Thursday, August 24, 2006

Uncle Sam says "you may not come quietly"?

According to the papers today, even if you want to voluntarily face charges in the US you must be extradited in manacles. That is the fate of Jeremy Crook, the former European vice president of U.S. software firm Peregrine Systems, who has requested his passport from the Home Office so that he can travel to California voluntarily for the bail hearing in a serious fraud case.

Crook chose not to contest the extradition process and instead wished to go voluntarily int he hope that being cooperative with investigating authorities would help his case. This is hwoever apparently not the case. The US has said that he must be extradited and transported to the US accompanied by US Marshalls in a way that a jury could quite easily perceive as someone resisting arrest. As Mr Crook todl the Telegraph, "I really have to be seen to be co-operating with the US. But the only chance I have had to co-operate has been removed". Besides refusing to give Mr Crooks his passport with restrictions on travel to the US only, the Home Office appears unwilling to comment on the matter.

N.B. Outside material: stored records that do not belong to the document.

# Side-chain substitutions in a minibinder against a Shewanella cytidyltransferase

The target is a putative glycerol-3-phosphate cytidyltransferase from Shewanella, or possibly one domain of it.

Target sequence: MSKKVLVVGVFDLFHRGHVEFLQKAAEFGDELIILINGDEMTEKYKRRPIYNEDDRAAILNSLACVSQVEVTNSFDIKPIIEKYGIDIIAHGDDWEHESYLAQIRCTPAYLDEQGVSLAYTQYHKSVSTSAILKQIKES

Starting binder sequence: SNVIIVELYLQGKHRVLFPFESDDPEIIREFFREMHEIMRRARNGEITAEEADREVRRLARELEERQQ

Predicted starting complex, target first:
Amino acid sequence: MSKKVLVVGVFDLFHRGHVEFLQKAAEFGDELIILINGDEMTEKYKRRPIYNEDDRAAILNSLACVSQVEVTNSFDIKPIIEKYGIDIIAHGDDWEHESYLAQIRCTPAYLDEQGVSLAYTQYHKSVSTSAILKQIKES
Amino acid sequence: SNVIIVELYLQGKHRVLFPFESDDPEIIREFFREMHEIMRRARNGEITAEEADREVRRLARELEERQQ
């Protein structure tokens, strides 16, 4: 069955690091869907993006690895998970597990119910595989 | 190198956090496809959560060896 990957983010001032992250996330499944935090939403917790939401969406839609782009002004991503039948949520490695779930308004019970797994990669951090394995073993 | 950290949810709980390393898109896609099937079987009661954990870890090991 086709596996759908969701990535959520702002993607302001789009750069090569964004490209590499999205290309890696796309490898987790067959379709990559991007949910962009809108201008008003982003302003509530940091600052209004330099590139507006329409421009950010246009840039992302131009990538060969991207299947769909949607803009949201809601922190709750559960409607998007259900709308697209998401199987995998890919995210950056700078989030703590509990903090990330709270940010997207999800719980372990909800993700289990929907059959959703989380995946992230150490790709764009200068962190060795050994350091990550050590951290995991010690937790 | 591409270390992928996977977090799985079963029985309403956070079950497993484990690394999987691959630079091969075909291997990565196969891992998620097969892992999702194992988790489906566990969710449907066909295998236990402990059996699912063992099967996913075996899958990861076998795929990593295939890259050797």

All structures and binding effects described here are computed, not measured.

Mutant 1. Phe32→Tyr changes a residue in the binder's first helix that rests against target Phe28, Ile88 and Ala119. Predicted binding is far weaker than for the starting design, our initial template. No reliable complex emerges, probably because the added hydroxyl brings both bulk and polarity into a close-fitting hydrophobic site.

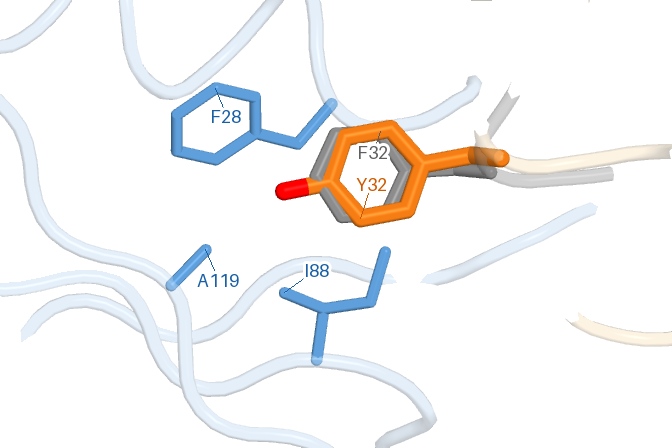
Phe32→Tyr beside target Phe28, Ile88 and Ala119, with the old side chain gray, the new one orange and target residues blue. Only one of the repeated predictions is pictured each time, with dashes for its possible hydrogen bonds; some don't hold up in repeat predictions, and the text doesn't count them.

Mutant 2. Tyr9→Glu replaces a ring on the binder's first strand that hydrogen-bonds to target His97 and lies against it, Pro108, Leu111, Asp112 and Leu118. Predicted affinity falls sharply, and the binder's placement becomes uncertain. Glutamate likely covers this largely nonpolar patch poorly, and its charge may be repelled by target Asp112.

As such, Mr Crooks it seems is now set to face the same fate as the Natwest Three and be swallowed up by the US system. Perhaps one good thing that might come out of this is that the papers will start talking about the Natwest Three again, remember them? Since they were hauled off to the US on charges that they defrauded Natwest Bank (even though Natwest Bank say they didn't), they have become a bit like the disappeared of Ulster, out of sight, out of mind I guess. For anyone mildly interested, they're now not only facing criminal charges but civil ones as well whilst they are held in a Texan jail.

Over on ConservativeHome there is currently a camapign to find 100 policy ideas for the Conservative Party in the future. Perhaps renegotiation of our extradition agreements with the USA should be one of them?